4-Methoxy-N'-(4-methyl-1,3-selenazol-2-yl)benzohydrazide (5c). White crystals; yields: 41.6 mg, 67% (method a), 54.1 mg 87% (method b); m.p. 265–266 °C; IR (KBr ν cm⁻¹): 3399, 3208 (ν_NH), 3093, 2944 (ν_CH), 1633 (ν_{CO amidă}), 1591, 1526 (ν_C=Caromatic); EIMS (m/z): 313/311, 309/308, 307 (M+), 135 (100%). ¹H-NMR (400 MHz); δ: 2.4 (s, 3H, CH₃), 3.8 (s, 3H, CH₃), 7.05 (d, 2H, ³J = 8.5 Hz), 7.12(s, 1H, Se-CH), 7.95 (d, 2H, ³J = 8.5 Hz); Anal. calcd. for C₁₂H₁₃N₃O₂Se: C 46.46, H 4.22, N 13.55, O 10.32, Se 25.45; found: C 46.43, H 4.25, N 13.53, O 10.30.

3.4. Cytotoxicity Assay

The resazurin reduction assay [34] was performed to assess the cytotoxicity of the newly-synthesized compounds towards various sensitive and resistant cancer cell lines, including the leukemia CCRF-CEM, HL60, breast MDA-MB231, colon HCT116 and glioblastoma U87MG. The assay is based on the reduction of the indicator dye, resazurin, to the highly fluorescent resorufin by viable cells.
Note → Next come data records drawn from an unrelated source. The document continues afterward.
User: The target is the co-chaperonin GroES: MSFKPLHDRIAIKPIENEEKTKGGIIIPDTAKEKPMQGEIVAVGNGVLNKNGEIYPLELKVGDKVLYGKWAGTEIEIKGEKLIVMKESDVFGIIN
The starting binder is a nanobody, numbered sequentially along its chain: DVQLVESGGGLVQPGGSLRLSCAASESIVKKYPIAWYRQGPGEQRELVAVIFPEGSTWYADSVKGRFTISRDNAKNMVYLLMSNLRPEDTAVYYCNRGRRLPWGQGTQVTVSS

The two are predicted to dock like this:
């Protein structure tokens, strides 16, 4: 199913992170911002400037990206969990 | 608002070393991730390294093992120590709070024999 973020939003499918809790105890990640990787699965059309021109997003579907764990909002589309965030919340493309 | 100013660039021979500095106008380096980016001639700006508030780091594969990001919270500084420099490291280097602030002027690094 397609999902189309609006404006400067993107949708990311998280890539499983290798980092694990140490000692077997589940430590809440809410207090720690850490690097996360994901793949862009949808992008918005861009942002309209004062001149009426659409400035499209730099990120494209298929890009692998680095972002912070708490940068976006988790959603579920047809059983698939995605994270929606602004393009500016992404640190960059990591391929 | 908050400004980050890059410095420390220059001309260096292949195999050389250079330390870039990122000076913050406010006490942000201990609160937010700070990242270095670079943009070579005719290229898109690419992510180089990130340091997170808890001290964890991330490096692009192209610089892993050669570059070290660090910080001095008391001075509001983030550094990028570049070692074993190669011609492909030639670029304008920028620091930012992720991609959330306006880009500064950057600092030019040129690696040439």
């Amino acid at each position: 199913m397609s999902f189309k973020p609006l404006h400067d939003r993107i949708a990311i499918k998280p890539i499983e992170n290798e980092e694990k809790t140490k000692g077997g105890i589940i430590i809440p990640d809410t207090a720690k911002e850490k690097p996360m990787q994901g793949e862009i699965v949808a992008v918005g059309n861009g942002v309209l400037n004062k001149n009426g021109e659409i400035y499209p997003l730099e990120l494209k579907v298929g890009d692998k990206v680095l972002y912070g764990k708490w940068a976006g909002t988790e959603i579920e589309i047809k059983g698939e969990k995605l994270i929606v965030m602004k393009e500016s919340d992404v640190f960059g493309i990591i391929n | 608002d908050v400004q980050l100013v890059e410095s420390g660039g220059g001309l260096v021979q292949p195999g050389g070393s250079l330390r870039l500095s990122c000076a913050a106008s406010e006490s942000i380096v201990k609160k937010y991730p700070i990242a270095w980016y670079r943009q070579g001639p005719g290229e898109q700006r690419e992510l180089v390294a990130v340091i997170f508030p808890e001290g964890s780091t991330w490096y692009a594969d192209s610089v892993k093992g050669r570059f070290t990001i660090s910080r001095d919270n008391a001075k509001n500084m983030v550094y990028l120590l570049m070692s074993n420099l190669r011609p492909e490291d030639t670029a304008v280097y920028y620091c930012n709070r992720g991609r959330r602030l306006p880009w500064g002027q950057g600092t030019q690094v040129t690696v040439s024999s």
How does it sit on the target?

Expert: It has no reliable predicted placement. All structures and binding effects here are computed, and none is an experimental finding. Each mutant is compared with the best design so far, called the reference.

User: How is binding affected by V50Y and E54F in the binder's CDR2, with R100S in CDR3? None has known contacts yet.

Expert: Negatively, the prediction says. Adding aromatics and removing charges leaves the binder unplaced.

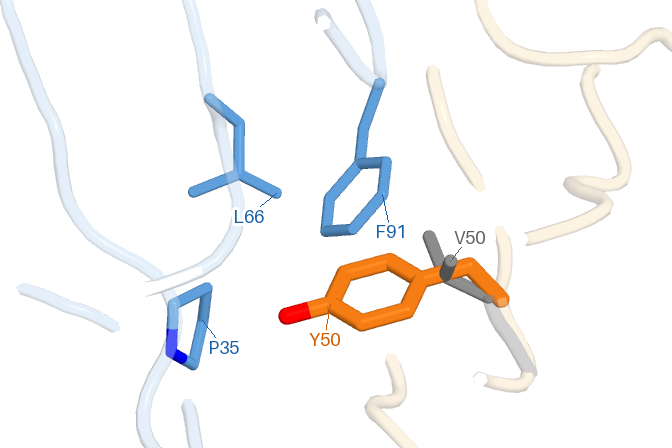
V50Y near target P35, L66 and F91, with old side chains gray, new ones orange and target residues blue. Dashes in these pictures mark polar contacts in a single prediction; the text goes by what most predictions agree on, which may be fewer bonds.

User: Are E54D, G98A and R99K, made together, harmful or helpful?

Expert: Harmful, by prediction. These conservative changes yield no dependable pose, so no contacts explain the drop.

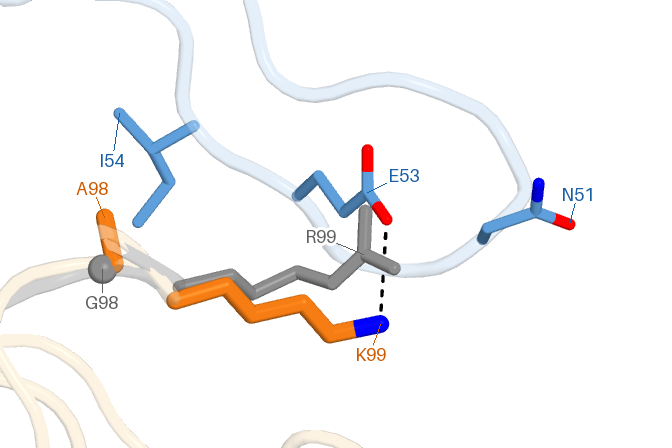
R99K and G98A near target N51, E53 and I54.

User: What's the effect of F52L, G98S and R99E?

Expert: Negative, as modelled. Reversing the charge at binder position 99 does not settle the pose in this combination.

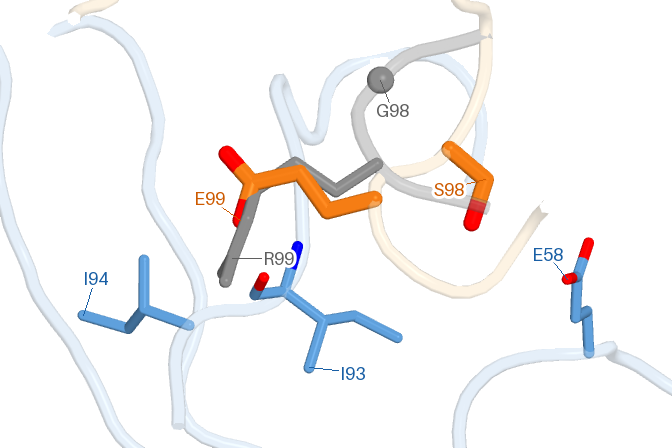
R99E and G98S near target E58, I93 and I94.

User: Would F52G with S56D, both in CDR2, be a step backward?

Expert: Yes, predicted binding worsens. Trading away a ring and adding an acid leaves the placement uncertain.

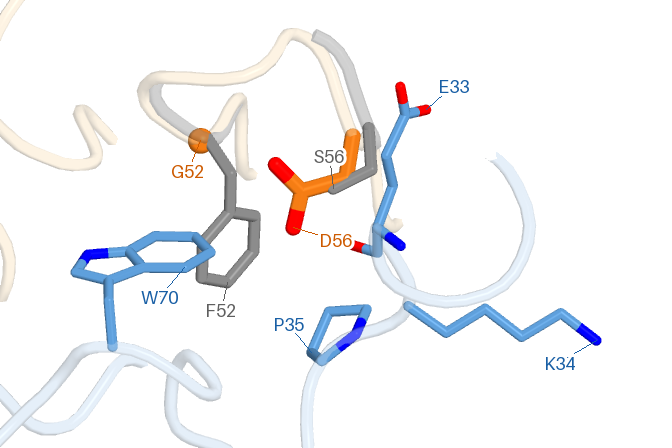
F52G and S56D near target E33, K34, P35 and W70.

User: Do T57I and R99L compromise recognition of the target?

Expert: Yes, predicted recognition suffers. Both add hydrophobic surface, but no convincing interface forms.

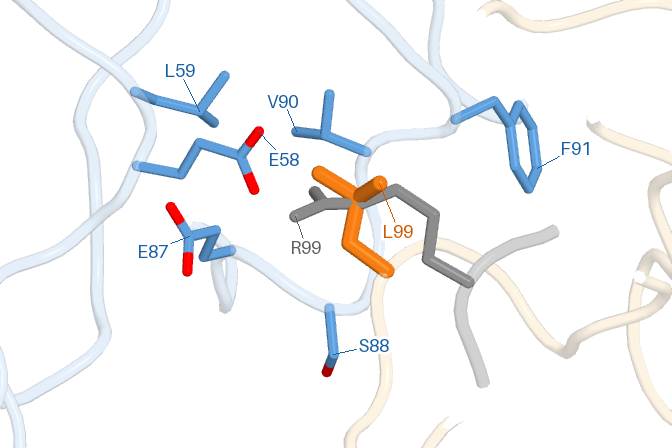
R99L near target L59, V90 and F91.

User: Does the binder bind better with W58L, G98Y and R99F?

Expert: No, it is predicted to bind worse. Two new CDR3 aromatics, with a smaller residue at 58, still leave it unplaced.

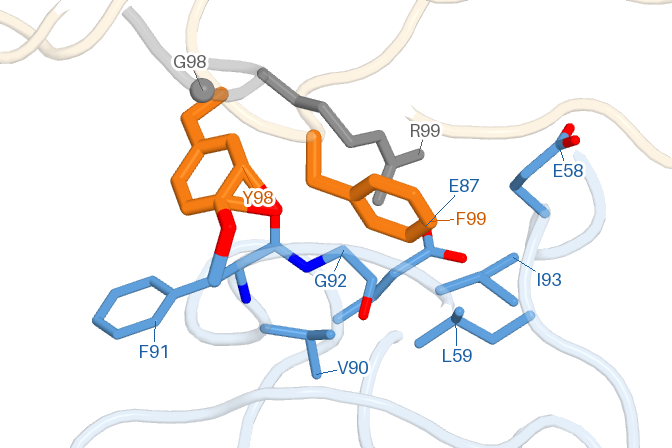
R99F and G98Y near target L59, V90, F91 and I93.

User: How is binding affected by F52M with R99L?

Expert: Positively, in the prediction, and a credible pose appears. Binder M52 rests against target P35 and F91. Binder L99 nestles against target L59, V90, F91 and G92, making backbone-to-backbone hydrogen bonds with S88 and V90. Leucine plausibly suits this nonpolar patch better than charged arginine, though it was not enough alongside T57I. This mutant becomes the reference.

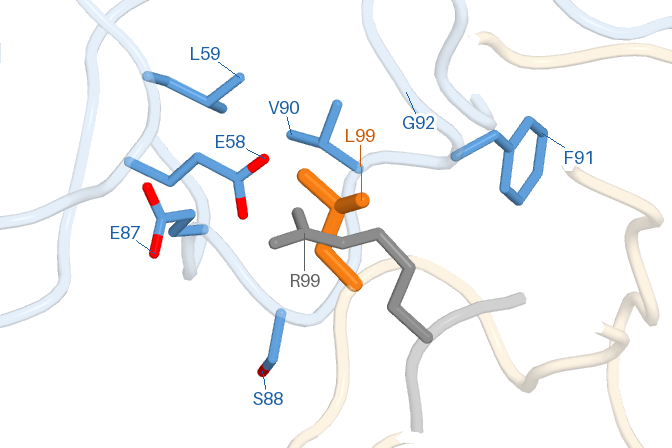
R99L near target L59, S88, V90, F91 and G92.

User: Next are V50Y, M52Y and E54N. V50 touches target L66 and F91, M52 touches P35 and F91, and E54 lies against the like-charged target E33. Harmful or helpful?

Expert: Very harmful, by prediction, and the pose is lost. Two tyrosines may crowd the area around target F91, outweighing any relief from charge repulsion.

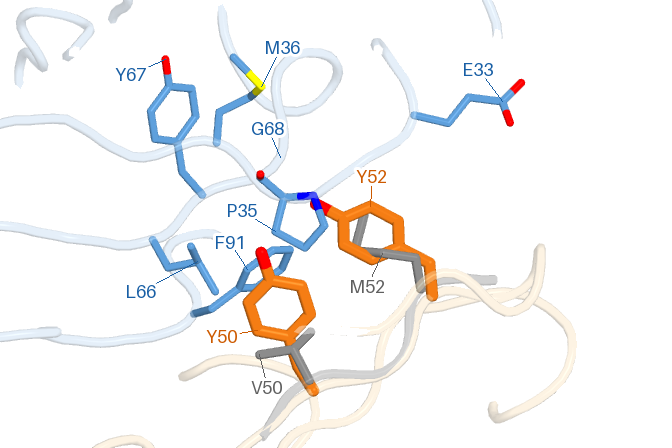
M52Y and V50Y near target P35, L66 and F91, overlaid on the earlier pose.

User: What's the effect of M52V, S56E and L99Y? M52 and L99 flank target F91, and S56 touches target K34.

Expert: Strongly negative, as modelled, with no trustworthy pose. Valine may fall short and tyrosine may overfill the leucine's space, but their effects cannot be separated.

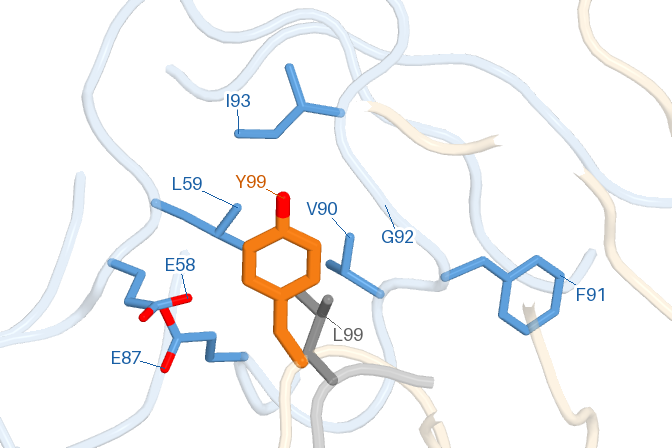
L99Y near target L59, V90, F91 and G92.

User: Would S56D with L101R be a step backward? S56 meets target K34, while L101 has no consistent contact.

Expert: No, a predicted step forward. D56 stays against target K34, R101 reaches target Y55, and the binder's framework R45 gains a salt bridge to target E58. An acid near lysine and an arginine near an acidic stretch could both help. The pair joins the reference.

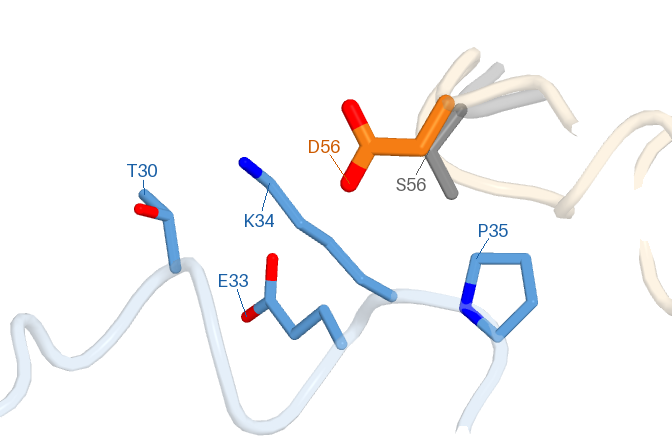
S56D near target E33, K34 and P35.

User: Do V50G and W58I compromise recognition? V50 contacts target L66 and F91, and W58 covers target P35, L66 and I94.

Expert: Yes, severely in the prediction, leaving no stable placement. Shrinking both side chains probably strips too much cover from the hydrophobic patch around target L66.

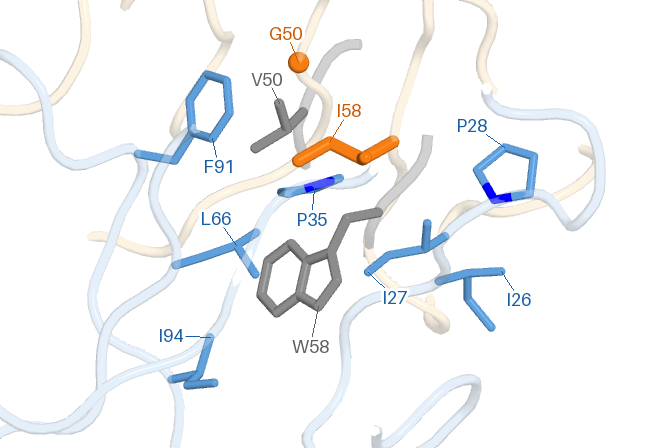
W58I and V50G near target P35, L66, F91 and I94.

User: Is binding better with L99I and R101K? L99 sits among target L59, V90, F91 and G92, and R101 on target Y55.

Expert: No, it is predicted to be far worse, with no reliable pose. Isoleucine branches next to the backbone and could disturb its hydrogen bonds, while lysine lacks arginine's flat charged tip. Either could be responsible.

Non-viable cells rapidly lose their metabolic capacity to reduce resazurin and, thus, do not produce fluorescent signals anymore. Briefly, adherent cells were detached by treatment with 0.25% trypsin/EDTA (Invitrogen, Darmstadt Germany) and an aliquot of 1 × 10⁴ cells was placed in each well of a 96-well cell culture plate (Thermo Scientific, Langenselbold, Germany) in a total volume of 200 µL. Cells were allowed to attach overnight and then were treated with different concentrations of compounds. For suspension cells, aliquots of 2 × 10⁴ cells per well were seeded in 96-well-plates in a total volume of 100 µL. The studied compound was immediately added in varying concentrations in an additional 100 µL of culture medium to obtain a total volume of 200 µL/well. After 72 h, resazurin (Sigma-Aldrich, Schnelldorf, Germany) (20 µL, 0.01% w/v) in ddH₂O was added to each well and the plates were incubated at 37 °C for 4 h. Fluorescence was measured on an Infinite M2000 Pro^TM plate reader (Tecan, Crailsheim, Germany) using an excitation wavelength of 544 nm and an emission wavelength of 590 nm. Each assay was done at least twice with six replicates each. The viability was evaluated based on a comparison with untreated cells. IC₅₀ values represent the compound concentrations required to inhibit 50% of cell proliferation and were calculated from a calibration curve by linear regression using Microsoft Excel.

4. Conclusions

In conclusion, we have carried out, in high yield and short reaction times, the synthesis of eight new 1,3-selenazole derivatives by microwave irradiation. The new 1,3-selenazoles were investigated for anti-proliferative effects against two leukemia cell lines (CCRF-CEM and HL60) and three carcinoma cell lines (MDA-MB231, HCT116 and U87MG) and show moderate biological in vitro activity.